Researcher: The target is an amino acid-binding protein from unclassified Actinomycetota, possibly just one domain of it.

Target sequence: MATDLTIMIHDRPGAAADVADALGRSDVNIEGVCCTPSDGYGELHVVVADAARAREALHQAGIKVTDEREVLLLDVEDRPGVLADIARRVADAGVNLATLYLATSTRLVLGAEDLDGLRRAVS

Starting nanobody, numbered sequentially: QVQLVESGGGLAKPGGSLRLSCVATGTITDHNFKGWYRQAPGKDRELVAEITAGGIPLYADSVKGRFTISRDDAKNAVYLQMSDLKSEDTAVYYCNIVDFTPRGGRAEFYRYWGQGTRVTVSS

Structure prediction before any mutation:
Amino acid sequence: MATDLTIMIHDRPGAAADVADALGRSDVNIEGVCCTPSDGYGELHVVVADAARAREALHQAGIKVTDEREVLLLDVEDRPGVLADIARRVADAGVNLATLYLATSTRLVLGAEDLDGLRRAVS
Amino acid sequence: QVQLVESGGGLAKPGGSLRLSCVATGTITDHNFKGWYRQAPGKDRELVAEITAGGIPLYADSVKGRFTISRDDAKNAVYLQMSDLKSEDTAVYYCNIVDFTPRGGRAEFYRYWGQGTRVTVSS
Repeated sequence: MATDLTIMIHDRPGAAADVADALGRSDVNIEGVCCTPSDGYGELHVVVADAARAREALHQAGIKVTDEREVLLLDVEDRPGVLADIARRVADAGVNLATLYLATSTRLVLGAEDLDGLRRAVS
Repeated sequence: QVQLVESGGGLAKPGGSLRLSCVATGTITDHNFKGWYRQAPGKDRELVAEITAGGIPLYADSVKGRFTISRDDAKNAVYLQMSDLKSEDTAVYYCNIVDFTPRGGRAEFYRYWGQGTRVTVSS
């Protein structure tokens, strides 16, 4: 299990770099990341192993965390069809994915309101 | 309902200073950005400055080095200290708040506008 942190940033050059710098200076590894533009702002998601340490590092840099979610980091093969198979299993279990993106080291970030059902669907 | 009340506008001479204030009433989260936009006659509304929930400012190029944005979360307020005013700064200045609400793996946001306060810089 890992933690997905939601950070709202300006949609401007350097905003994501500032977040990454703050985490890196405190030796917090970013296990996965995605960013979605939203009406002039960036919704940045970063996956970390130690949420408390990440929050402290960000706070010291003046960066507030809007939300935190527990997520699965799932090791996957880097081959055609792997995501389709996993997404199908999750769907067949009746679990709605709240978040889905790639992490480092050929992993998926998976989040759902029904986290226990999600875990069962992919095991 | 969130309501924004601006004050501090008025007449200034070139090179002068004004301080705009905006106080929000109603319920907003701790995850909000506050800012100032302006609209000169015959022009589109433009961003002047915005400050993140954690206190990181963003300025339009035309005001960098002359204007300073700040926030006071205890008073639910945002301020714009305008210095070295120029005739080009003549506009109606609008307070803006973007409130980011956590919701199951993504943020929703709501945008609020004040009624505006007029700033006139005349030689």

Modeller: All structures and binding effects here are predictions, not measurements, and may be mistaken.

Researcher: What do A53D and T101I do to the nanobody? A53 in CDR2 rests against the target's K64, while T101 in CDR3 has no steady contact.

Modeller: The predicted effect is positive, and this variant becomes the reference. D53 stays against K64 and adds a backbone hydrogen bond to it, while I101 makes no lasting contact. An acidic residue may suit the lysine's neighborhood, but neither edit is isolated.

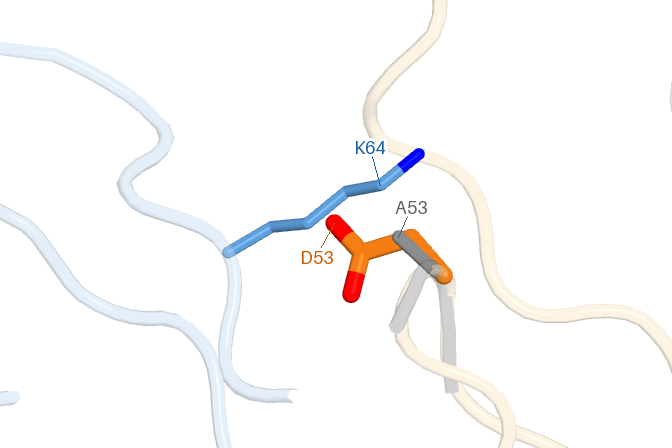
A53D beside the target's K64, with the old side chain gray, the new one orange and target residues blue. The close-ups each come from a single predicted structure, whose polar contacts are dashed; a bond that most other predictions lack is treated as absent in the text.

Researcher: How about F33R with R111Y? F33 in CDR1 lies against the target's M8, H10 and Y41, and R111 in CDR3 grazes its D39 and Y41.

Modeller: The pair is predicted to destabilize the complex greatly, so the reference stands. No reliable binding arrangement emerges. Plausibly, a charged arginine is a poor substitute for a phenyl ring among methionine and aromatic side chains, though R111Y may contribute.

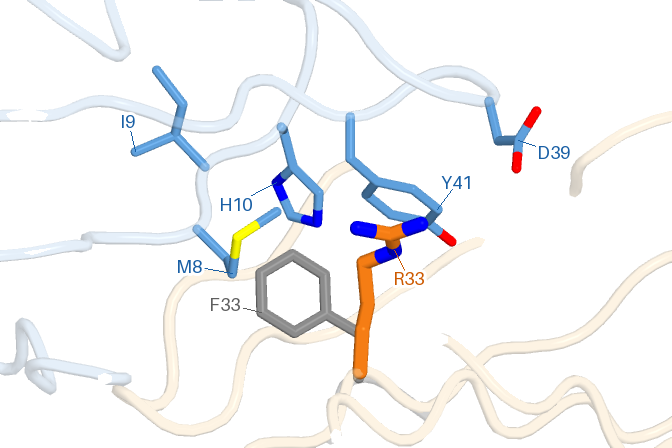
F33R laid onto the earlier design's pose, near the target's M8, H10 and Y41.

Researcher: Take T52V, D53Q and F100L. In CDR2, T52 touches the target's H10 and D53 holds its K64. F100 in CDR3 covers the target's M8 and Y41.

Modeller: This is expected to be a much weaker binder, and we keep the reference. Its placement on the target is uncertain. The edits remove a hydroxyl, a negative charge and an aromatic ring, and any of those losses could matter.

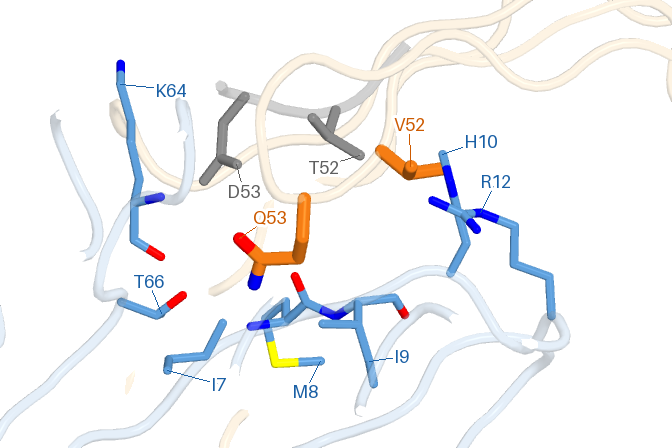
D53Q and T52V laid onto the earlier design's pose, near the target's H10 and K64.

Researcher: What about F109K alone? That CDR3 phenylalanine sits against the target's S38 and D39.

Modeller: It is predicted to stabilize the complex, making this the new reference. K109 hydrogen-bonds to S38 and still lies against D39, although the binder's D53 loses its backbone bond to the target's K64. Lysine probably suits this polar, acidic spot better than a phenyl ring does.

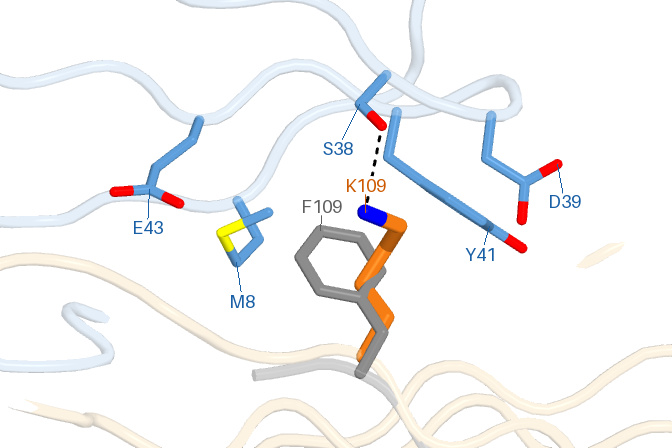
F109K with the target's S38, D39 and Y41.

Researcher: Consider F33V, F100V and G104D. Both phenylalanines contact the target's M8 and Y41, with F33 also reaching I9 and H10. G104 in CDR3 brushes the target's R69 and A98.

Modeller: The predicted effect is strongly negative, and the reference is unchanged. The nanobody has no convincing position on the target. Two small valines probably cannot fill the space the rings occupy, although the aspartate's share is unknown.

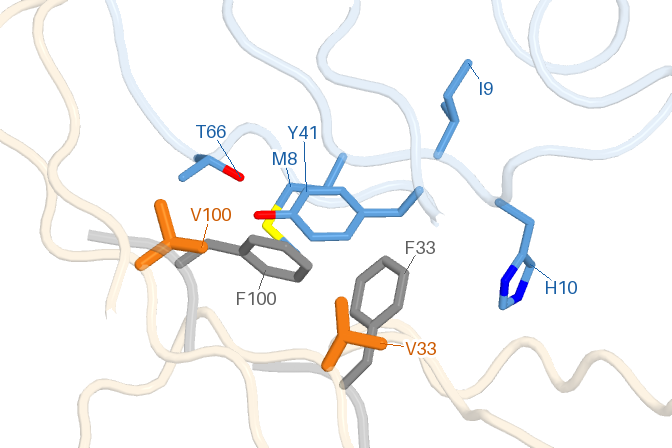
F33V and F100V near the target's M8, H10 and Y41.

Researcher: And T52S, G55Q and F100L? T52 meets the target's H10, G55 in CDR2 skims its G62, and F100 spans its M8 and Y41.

_ _ _ _ _

■ **TASK BRIEF**
Give back, word for word, the lines from the one containing "F33R laid onto" through the last line of the listing above; include both ends and exclude the pictures.

■ **ANSWER TO THE EXERCISE**
F33R laid onto the earlier design's pose, near the target's M8, H10 and Y41.

Researcher: Take T52V, D53Q and F100L. In CDR2, T52 touches the target's H10 and D53 holds its K64. F100 in CDR3 covers the target's M8 and Y41.

Modeller: This is expected to be a much weaker binder, and we keep the reference. Its placement on the target is uncertain. The edits remove a hydroxyl, a negative charge and an aromatic ring, and any of those losses could matter.

D53Q and T52V laid onto the earlier design's pose, near the target's H10 and K64.

Researcher: What about F109K alone? That CDR3 phenylalanine sits against the target's S38 and D39.

Modeller: It is predicted to stabilize the complex, making this the new reference. K109 hydrogen-bonds to S38 and still lies against D39, although the binder's D53 loses its backbone bond to the target's K64. Lysine probably suits this polar, acidic spot better than a phenyl ring does.

F109K with the target's S38, D39 and Y41.

Researcher: Consider F33V, F100V and G104D. Both phenylalanines contact the target's M8 and Y41, with F33 also reaching I9 and H10. G104 in CDR3 brushes the target's R69 and A98.

Modeller: The predicted effect is strongly negative, and the reference is unchanged. The nanobody has no convincing position on the target. Two small valines probably cannot fill the space the rings occupy, although the aspartate's share is unknown.

F33V and F100V near the target's M8, H10 and Y41.

Researcher: And T52S, G55Q and F100L? T52 meets the target's H10, G55 in CDR2 skims its G62, and F100 spans its M8 and Y41.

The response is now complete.